A great way to manage all the uncertainty in your life is to master the things that you are able to control. For example, keeping a clean living environment and cooking healthy meals will help you to recenter your focus on things that you already know you can do. It takes the pressure off of having to learn new things or new ways of living.

Challenge: Focus on things that I have always done and that I already know.

Everyday I can:

  • Read the Bible and pray
  • Make sure our home is 100% prepared each morning for the day ahead.
  • Eat healthy food and limit drinking

Five times a week, I can:

  • Cardio workout (or surf)
  • Lift weights (or surf)
  • Spend time on the beach (or surf)
  • Practice Spanish
  • Prepare for home demo and rebuild

These simple steps can make you feel as if you’re in control and will alleviate some of the stress and anxiety you might be experiencing.

Stage 8: Making new memories

This step goes beyond just taking new photographs to add to your photo album.

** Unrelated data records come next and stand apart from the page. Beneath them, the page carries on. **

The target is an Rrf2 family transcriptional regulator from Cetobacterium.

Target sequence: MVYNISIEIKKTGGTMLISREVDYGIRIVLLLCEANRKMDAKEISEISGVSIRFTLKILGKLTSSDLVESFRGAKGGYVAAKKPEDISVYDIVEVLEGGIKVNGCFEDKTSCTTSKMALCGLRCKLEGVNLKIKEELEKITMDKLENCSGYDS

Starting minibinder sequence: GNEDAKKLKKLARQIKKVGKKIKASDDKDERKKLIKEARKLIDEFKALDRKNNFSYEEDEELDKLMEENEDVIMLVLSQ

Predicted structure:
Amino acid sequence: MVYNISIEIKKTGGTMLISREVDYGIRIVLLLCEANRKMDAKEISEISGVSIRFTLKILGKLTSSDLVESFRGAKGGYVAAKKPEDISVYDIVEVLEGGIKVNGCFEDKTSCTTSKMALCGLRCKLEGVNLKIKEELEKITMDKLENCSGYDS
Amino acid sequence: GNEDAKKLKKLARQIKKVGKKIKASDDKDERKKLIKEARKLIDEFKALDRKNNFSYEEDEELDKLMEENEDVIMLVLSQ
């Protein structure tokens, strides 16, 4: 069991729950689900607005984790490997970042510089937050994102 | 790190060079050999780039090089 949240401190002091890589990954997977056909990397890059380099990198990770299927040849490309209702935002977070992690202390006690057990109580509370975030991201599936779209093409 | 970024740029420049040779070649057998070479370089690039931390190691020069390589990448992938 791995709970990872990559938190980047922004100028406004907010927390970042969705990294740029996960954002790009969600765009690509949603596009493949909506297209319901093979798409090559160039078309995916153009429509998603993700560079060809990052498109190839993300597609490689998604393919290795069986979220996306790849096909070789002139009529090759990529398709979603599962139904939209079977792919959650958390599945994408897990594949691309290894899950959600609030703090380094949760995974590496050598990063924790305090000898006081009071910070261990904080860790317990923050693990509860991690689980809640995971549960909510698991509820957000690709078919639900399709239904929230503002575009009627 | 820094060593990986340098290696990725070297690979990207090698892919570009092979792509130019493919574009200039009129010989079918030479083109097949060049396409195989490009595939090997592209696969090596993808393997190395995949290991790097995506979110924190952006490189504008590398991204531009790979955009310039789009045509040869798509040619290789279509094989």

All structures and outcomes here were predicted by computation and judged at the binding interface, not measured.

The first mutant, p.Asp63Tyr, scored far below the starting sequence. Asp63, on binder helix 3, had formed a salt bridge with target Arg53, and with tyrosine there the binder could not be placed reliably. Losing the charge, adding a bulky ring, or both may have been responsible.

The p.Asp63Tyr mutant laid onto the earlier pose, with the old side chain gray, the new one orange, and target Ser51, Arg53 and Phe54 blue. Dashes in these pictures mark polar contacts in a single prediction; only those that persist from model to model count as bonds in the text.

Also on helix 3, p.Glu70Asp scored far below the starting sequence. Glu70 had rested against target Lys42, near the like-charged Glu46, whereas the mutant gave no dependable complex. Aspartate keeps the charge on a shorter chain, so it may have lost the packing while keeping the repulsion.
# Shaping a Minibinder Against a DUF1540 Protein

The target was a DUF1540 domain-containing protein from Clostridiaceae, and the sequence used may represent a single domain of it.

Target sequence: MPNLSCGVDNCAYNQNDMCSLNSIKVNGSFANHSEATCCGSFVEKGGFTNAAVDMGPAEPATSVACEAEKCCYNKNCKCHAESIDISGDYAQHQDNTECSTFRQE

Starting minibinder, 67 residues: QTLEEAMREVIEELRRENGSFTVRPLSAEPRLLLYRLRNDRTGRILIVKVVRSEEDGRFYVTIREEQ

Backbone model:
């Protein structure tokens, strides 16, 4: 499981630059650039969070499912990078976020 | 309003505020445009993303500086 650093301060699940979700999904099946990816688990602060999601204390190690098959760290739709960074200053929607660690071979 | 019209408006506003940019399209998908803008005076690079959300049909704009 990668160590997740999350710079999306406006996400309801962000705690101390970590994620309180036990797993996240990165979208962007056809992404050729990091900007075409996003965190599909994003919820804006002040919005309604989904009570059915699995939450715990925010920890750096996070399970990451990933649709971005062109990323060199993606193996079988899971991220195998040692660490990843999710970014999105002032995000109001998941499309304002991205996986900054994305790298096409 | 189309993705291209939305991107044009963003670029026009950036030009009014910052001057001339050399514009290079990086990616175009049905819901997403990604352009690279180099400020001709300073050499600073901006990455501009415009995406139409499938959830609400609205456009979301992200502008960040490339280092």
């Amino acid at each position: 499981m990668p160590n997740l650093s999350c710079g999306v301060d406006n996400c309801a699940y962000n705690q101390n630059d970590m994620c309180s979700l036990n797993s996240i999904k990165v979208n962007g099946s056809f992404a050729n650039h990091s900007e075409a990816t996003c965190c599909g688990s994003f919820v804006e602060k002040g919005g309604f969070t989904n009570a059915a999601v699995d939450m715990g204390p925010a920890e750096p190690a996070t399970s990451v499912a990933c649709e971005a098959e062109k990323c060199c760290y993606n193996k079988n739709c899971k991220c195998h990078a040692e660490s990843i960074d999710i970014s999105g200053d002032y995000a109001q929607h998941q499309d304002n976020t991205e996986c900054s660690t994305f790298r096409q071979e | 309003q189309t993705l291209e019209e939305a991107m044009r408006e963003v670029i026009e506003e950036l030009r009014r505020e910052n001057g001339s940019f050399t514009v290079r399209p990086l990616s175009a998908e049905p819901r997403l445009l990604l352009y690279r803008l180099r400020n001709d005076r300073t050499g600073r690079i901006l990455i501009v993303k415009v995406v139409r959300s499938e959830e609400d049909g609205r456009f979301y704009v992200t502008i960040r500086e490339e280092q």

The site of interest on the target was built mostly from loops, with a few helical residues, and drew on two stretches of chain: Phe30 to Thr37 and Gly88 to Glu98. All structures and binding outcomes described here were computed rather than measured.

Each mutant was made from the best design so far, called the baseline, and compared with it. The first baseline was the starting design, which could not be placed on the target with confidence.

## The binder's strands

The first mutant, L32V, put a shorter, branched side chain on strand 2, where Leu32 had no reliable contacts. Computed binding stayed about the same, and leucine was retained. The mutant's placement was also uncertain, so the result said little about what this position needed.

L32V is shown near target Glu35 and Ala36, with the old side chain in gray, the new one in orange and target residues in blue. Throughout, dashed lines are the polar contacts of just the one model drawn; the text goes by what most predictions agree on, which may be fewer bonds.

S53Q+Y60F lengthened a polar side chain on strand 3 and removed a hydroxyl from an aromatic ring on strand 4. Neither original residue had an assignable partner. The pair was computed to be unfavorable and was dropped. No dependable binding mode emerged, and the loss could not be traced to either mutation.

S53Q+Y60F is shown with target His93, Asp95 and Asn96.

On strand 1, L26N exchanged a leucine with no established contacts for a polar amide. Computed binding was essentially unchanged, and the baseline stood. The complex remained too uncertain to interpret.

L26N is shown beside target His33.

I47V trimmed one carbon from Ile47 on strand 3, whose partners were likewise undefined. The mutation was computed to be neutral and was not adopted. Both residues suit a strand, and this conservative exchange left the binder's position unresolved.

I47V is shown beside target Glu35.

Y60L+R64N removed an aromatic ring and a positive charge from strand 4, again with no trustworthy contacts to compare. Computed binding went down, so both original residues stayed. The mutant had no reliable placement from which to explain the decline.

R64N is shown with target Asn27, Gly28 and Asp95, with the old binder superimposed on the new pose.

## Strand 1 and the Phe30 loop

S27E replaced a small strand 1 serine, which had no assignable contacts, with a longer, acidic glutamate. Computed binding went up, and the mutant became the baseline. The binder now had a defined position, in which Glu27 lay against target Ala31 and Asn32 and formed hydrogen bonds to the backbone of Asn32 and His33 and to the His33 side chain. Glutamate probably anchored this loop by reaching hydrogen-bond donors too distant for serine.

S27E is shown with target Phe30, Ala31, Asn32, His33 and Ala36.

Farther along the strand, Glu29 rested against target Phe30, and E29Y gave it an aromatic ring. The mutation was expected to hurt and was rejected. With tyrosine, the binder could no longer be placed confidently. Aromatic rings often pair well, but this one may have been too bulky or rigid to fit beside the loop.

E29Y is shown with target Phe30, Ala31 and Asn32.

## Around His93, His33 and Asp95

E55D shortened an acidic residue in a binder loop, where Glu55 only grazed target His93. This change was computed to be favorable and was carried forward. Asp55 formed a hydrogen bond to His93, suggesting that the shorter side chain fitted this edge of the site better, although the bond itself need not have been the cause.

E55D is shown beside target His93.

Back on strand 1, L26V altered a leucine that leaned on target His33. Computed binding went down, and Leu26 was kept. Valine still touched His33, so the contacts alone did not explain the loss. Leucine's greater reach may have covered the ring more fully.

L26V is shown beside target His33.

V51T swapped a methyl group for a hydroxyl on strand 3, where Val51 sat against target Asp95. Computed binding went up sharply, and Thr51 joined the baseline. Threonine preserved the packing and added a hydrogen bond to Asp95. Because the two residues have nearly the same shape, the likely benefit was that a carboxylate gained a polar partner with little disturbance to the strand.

This is more aligned with you going out and actively forming new memories of your life now without your loved one in it.

As difficult as it may seem for you to accept their loss, it’s important for you to continue living your life and moving forward. Take small steps in this direction until you build the confidence to take larger, more meaningful steps in accepting your new reality.

Challenge: Continue living. (added this section June 2025)

  • Kara’s condition is in the advanced/end stage.
  • Kara needs both my care and care from the hospice team.
  • Kara is going to die.
  • Kara and I will no longer be together on this earth.
  • One day soon I will be on my own.
  • I will develop a new life, full of family, friends and new horizons.